Three bucks!“ I yelled, real high like.
So Curly says that folks don’t need to see it three nights in a row, that we could show parts 1,2 and 3 at different times over the next few weeks and people could pick and choose when they came to see the movie.
You’d think that would be simple enough, wouldn’t you? What the heck could go wrong?
You’d think that would be simple enough, wouldn’t you? What the heck could go wrong?
Well let me state right here and now, that part one of Gone With The Wind was a triumph. Folks loved it. They were crying and laughing and crying and hollering and we showed it three times in the one night.
The problem started when we showed parts two and three. You see some folks saw the three parts real quick, where as others wanted to take their time and see it over a few weeks.
And that’s when the blackmailing started.

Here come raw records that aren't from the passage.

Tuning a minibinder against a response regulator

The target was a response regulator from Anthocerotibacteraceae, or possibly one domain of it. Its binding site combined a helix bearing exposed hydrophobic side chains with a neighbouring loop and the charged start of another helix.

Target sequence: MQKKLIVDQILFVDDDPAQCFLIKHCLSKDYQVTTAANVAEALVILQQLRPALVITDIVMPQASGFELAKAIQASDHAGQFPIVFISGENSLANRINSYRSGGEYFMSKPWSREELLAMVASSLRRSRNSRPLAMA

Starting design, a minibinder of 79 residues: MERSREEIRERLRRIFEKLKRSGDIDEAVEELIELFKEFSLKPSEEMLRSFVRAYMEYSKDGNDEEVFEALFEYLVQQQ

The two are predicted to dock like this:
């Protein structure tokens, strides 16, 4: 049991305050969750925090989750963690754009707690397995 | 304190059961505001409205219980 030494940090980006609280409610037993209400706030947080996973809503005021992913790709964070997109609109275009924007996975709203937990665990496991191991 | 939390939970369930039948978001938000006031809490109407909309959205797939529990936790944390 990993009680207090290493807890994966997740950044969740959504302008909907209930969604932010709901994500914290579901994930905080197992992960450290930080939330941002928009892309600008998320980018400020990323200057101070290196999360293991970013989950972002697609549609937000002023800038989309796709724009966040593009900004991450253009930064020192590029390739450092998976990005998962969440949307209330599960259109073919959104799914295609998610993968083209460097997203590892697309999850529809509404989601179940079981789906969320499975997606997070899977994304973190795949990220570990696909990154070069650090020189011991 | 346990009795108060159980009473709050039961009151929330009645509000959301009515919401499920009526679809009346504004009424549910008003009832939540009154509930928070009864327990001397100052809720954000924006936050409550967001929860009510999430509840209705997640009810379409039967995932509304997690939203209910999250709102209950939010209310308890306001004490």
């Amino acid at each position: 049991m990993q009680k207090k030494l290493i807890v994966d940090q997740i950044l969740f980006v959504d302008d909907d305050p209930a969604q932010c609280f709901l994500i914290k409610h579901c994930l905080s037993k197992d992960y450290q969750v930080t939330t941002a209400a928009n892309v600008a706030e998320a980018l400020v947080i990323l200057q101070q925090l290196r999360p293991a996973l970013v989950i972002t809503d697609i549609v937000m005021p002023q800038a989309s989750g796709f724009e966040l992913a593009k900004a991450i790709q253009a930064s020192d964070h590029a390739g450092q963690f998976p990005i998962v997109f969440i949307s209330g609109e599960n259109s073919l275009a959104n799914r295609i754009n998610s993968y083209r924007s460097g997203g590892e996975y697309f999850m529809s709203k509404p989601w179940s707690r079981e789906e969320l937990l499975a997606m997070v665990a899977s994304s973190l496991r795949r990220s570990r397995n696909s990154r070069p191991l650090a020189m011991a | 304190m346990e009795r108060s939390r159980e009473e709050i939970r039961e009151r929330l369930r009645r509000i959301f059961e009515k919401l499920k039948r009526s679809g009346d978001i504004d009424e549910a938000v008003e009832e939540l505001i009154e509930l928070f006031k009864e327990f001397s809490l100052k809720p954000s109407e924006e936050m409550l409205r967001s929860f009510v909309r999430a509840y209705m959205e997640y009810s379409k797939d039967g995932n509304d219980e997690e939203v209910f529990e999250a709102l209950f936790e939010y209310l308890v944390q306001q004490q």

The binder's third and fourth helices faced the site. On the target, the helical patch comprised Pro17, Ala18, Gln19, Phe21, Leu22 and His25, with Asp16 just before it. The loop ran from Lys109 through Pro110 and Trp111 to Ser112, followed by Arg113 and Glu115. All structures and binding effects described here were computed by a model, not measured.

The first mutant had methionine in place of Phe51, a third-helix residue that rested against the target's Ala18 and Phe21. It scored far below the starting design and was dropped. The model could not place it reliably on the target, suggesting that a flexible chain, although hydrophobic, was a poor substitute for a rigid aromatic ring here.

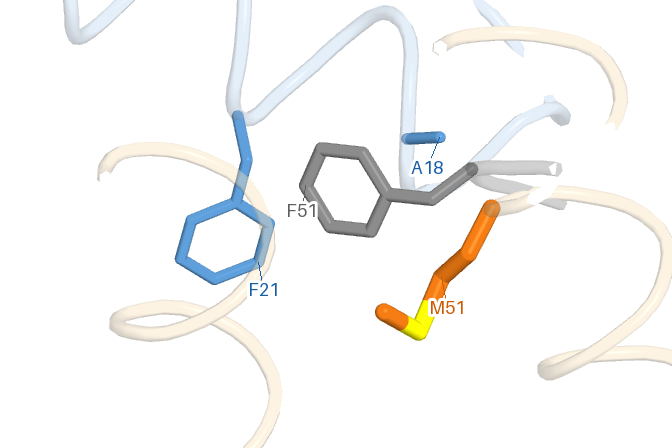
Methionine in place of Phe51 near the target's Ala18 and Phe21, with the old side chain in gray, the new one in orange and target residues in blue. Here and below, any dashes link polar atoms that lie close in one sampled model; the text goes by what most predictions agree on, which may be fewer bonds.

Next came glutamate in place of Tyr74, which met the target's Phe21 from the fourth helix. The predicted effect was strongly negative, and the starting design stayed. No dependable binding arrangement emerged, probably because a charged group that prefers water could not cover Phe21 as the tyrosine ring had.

Apparently Jake Windsor got up in church on the first Sunday after he’d seen all three parts of the movie and swore to God, that if they didn’t give him the contents of the collection tray, he would tell the rest of the congregation the end of the movie – so help him God.
Well Pastor Fisher didn’t want to know the end and insisted the collection was turned over to Jake.
People in bars started demanding money with threats - that if they weren’t bought a beer they’d tell what happened in parts 2 or 3 (delete where applicable).
Anyhoo, the sheriff suggested that we show the whole movie every night until everyone in town and those out on the Lost Prairies had seen the whole movie, fair and square.
That seemed to work okay and we all got our money. Jake Windsor was sentenced to sit through the whole movie night after night until he got sick of it. Except he didn’t, he used to follow people to the washroom and then threaten them that if they didn’t give him a buck, he’d tell them the end.
Sometimes it’s hard to win with some folks.